Durante anos, "naveguei" nesse oceano de beleza. Fiz da poesia meu canal de comunicação com o mundo. Tanto, que os primeiros trabalhos que publiquei na imprensa foram nesse gênero. Quem tem o hábito de ler jornais sabe que isso representa enorme façanha.

São raros, raríssimos os poetas que freqüentam as páginas dos suplementos de cultura dos principais diários brasileiros. Mesmo os que conseguem, seus trabalhos publicados são esporádicos. Têm espaço às vezes de anos entre um e outro. E geralmente as publicações acontecem quando do lançamento de algum livro novo.

O que causou esse "fechamento de portas"? Em primeiro lugar, foi a falta de interesse do público pela poesia. Em segundo, a linguagem cifrada adotada pela maioria dos poetas, incompreensível muitas vezes até para mestres de literatura, quanto mais para um leitor com grau cultural primário, superficial, inadequado, desacostumado a raciocinar.
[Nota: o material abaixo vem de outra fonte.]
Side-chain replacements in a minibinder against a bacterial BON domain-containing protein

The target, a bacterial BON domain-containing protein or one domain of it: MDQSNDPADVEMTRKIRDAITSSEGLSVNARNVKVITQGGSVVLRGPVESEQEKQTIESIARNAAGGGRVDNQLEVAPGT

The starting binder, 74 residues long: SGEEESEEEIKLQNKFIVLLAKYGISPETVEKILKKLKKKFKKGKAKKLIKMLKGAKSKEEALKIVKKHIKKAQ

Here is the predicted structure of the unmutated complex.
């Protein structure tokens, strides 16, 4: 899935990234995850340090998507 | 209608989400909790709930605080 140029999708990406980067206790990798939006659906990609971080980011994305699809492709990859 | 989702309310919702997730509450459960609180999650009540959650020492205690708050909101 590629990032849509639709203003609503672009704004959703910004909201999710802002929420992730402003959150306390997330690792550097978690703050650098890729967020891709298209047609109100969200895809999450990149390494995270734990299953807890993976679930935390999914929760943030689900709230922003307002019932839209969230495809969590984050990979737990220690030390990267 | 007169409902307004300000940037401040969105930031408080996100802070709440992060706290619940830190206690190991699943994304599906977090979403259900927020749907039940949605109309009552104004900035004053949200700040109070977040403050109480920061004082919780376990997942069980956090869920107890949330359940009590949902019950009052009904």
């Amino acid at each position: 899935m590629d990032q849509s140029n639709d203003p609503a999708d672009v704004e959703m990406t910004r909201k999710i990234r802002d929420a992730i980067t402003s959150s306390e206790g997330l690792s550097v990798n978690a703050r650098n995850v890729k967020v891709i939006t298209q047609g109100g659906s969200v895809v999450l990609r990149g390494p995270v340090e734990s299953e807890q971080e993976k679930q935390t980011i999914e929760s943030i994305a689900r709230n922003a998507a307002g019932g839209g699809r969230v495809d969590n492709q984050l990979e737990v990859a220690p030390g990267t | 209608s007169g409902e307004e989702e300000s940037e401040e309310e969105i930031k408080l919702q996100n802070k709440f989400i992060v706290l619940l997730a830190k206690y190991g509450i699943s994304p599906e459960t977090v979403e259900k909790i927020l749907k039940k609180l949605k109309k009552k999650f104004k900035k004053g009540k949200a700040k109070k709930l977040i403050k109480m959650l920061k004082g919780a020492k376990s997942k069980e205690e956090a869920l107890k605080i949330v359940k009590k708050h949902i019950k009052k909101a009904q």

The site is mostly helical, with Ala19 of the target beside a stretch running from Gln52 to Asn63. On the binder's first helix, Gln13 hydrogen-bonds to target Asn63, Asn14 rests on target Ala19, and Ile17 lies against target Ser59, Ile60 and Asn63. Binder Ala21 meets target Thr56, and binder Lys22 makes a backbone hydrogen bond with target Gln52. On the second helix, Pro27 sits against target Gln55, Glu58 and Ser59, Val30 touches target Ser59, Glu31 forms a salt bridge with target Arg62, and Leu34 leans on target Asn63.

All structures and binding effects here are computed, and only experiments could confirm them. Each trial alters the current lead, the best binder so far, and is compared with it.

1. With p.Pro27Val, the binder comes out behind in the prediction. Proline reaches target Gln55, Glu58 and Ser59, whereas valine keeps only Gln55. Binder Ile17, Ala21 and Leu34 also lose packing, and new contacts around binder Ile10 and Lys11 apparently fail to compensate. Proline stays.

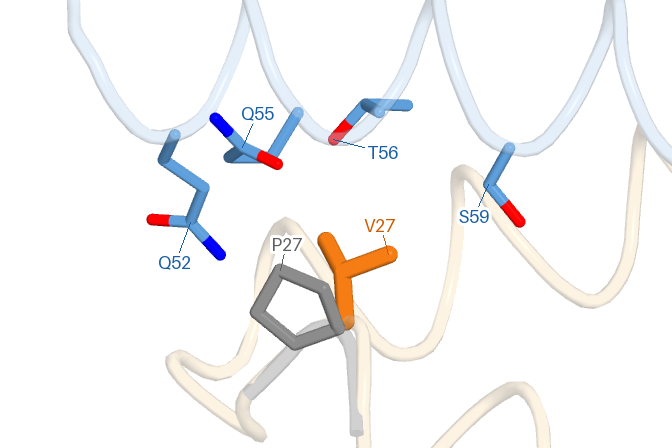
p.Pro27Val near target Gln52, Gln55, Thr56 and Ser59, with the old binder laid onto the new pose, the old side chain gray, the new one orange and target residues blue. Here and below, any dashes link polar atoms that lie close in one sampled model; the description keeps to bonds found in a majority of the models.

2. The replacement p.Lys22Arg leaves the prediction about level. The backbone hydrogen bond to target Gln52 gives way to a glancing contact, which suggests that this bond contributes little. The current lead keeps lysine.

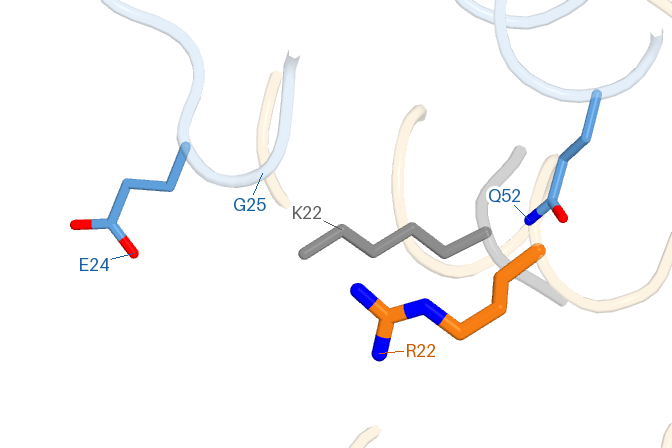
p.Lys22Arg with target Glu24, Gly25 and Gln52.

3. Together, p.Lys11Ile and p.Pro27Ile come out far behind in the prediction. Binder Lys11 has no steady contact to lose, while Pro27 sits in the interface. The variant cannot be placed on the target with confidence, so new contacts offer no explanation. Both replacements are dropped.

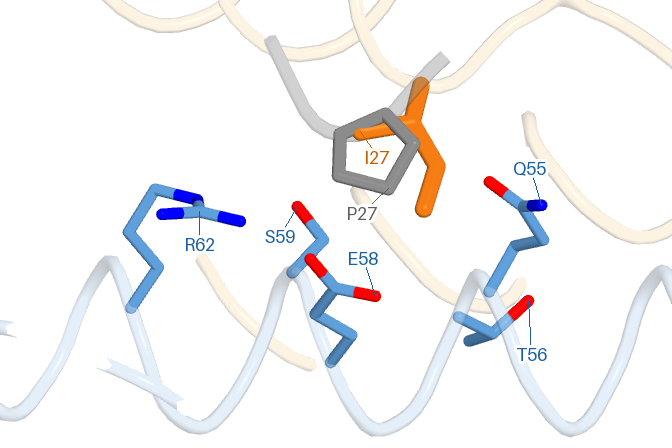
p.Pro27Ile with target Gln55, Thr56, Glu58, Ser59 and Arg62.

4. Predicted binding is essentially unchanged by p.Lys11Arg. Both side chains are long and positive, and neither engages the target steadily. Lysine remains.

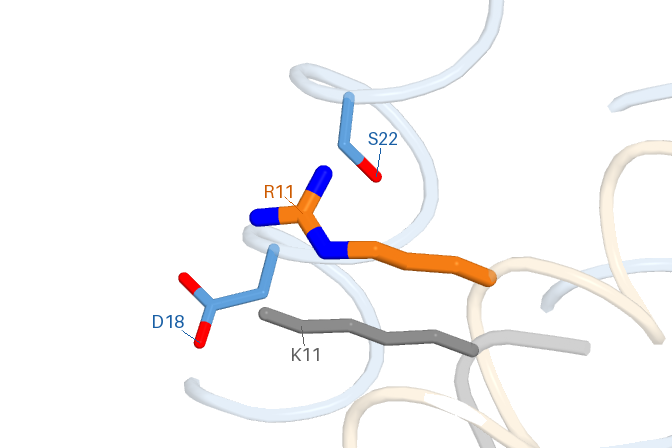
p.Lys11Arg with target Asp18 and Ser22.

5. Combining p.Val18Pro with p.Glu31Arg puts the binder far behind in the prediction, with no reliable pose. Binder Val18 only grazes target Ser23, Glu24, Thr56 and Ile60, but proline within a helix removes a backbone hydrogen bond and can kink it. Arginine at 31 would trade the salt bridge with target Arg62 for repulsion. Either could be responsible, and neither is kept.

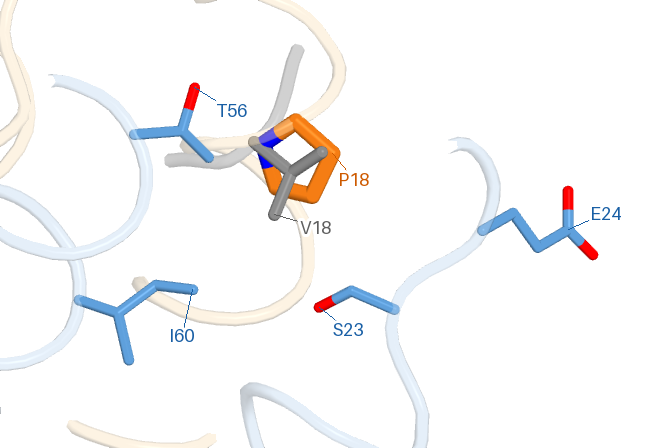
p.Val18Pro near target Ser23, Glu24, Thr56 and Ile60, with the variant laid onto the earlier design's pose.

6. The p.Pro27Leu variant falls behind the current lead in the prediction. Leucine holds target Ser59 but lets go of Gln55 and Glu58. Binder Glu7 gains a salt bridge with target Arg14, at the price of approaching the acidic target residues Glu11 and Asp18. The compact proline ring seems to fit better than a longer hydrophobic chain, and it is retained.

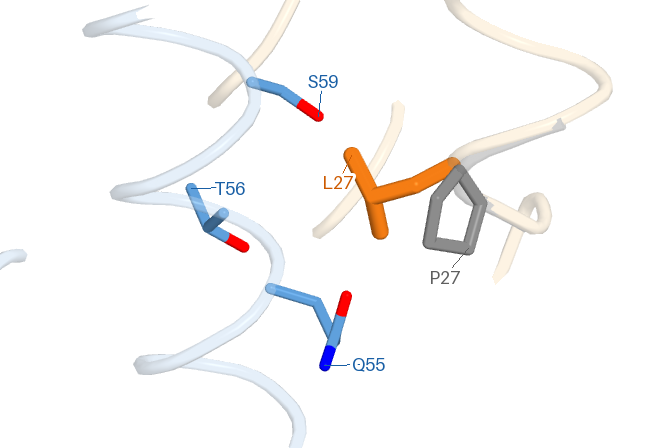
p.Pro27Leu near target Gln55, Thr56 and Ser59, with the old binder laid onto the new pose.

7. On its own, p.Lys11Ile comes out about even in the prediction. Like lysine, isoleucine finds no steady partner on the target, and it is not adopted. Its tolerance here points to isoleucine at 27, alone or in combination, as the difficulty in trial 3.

Em terceiro, a própria feiúra da vida moderna, com sua violência e degradação dos sentimentos. Em quarto, a falta de divulgação de obras de poetas novos, que se não tiverem dinheiro para bancar suas edições, permanecem para sempre inéditos.

Com isso, falta renovação. Com razão ou não, as editoras argumentam que, à exceção de nomes consagrados, como Carlos Drummond de Andrade, Cecília Meirelles, Mário Quintana, Manuel Bandeira e mais meia dúzia de "monstros sagrados" da nossa literatura, poesia não vende. E ninguém está disposto a arcar com encalhes nestes tempos de "vacas magras".

Desde que ingressei no jornalismo – me profissionalizei em 1979, embora atue na área desde 1961 – deixei de escrever poemas com a freqüência de antigamente. Claro, não abandonei por completo esse exercício, essa recriação da beleza através das palavras, esse constante fotografar de emoções. Mas já não escrevo freneticamente como nos anos 60 e 70, ocasião em que cheguei a reunir mais de mil trabalhos no gênero e a participar de concursos, tendo vencido vários.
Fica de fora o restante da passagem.